Using the data below, set down every line from the one containing "Q: Predict the" through the one containing "L15Y among target F9, I20, L22 and Y31.", inclusive and unchanged. Pictures are to be skipped.

┌─ Available data

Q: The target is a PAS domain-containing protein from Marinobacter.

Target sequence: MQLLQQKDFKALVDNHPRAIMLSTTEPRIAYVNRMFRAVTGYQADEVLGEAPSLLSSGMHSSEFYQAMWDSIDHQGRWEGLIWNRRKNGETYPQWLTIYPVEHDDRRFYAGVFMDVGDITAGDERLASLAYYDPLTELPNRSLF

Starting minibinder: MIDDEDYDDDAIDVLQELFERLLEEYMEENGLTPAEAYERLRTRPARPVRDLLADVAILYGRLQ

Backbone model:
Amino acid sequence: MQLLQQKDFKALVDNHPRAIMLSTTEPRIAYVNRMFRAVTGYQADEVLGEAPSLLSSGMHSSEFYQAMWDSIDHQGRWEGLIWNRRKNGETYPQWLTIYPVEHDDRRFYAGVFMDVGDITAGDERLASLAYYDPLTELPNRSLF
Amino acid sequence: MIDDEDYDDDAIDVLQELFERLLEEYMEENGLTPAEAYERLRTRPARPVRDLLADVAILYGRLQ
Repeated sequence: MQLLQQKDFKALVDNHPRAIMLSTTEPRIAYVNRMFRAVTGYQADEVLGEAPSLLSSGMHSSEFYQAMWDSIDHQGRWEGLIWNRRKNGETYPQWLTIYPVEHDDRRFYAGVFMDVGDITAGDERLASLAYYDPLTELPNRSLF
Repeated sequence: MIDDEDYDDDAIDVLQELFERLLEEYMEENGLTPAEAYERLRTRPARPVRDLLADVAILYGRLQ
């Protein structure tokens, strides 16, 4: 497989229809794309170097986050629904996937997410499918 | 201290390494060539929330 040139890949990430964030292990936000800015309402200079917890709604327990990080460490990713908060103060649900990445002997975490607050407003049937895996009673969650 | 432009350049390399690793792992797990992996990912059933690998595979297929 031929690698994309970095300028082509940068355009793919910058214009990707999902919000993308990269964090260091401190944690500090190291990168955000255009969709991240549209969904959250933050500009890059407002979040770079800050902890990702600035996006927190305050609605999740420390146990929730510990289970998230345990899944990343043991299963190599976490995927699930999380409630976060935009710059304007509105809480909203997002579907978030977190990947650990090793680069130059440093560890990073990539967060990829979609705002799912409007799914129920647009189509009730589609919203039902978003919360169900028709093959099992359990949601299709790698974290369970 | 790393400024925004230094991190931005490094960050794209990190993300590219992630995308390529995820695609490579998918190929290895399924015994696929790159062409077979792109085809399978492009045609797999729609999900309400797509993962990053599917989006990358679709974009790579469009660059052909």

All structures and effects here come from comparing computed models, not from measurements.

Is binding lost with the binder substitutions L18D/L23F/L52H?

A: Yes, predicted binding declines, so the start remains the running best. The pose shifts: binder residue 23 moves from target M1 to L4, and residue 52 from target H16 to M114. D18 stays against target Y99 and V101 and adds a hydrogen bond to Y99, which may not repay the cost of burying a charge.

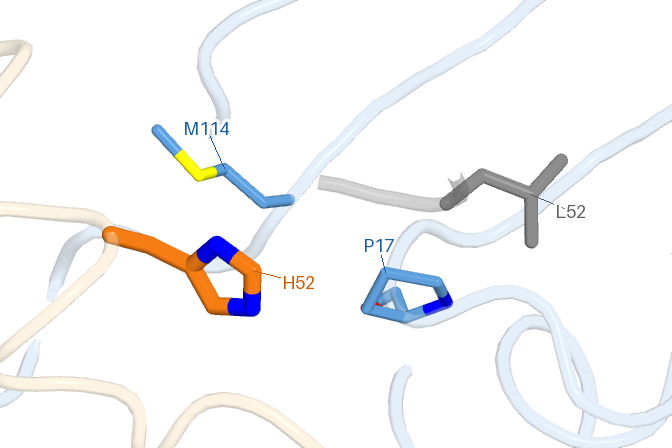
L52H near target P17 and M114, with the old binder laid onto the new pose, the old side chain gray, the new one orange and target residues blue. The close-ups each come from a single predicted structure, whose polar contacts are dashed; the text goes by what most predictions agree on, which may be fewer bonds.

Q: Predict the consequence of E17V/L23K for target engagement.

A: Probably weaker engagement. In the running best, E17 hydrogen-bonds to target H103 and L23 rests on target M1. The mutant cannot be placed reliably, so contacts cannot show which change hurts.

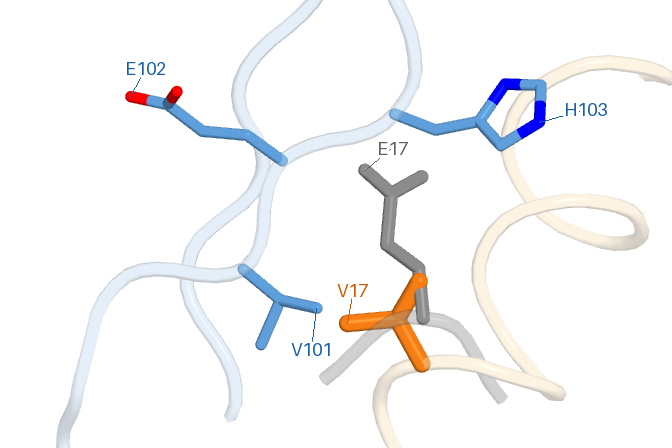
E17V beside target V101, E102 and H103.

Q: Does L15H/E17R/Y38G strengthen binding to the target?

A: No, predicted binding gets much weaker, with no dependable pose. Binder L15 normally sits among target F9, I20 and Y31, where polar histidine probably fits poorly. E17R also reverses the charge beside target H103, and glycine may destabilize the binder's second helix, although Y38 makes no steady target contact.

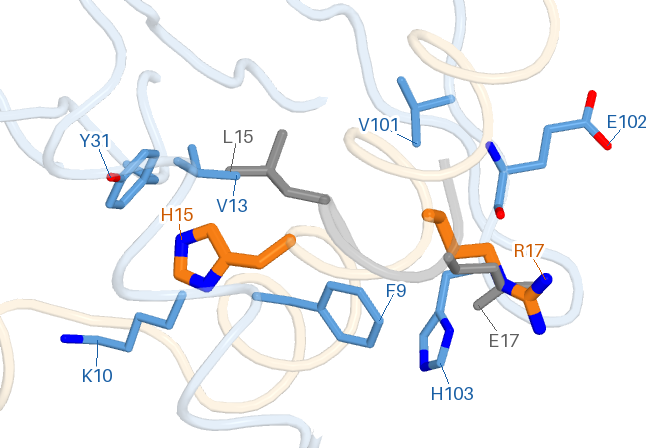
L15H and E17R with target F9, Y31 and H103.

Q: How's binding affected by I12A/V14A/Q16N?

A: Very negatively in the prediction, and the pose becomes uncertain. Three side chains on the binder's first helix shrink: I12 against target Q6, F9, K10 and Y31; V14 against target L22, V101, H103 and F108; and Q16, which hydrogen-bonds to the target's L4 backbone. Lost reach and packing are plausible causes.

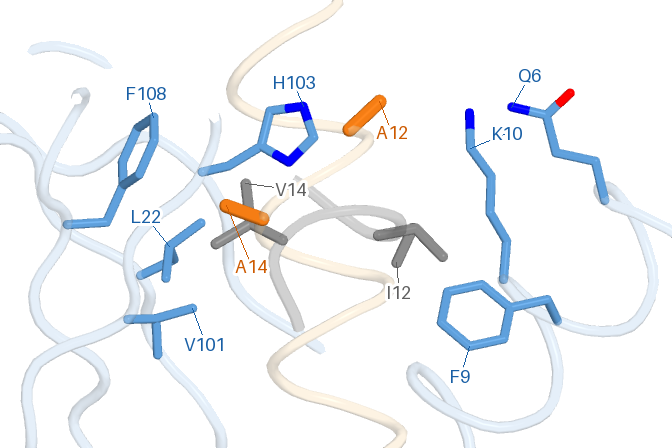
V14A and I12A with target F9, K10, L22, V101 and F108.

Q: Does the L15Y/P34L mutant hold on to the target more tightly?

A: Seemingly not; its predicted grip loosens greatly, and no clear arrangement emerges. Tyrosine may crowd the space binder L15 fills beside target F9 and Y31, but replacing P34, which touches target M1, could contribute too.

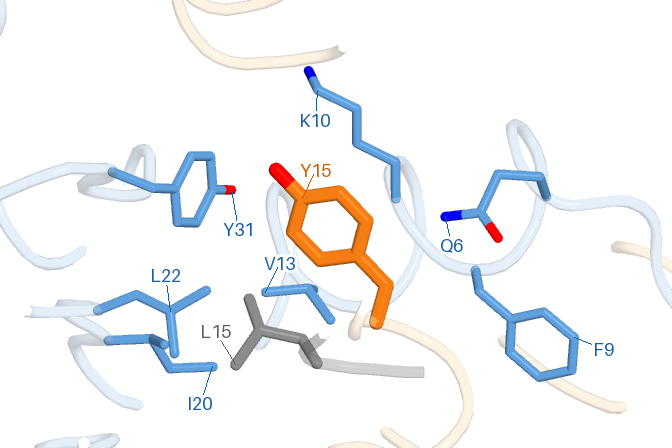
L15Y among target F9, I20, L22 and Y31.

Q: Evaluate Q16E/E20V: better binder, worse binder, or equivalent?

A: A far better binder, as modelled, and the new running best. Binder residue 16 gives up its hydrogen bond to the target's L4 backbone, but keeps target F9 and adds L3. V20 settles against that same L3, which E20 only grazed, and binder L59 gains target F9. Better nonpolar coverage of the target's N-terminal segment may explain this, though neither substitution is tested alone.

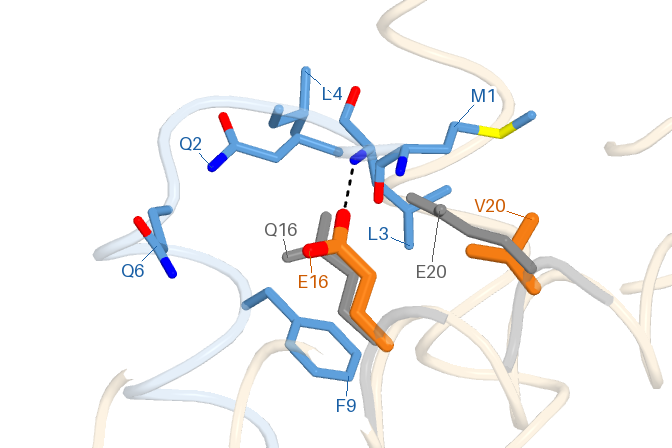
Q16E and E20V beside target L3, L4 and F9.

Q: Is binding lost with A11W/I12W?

└─

▸ Written reply:
Q: Predict the consequence of E17V/L23K for target engagement.

A: Probably weaker engagement. In the running best, E17 hydrogen-bonds to target H103 and L23 rests on target M1. The mutant cannot be placed reliably, so contacts cannot show which change hurts.

E17V beside target V101, E102 and H103.

Q: Does L15H/E17R/Y38G strengthen binding to the target?

A: No, predicted binding gets much weaker, with no dependable pose. Binder L15 normally sits among target F9, I20 and Y31, where polar histidine probably fits poorly. E17R also reverses the charge beside target H103, and glycine may destabilize the binder's second helix, although Y38 makes no steady target contact.

L15H and E17R with target F9, Y31 and H103.

Q: How's binding affected by I12A/V14A/Q16N?

A: Very negatively in the prediction, and the pose becomes uncertain. Three side chains on the binder's first helix shrink: I12 against target Q6, F9, K10 and Y31; V14 against target L22, V101, H103 and F108; and Q16, which hydrogen-bonds to the target's L4 backbone. Lost reach and packing are plausible causes.

V14A and I12A with target F9, K10, L22, V101 and F108.

Q: Does the L15Y/P34L mutant hold on to the target more tightly?

A: Seemingly not; its predicted grip loosens greatly, and no clear arrangement emerges. Tyrosine may crowd the space binder L15 fills beside target F9 and Y31, but replacing P34, which touches target M1, could contribute too.

L15Y among target F9, I20, L22 and Y31.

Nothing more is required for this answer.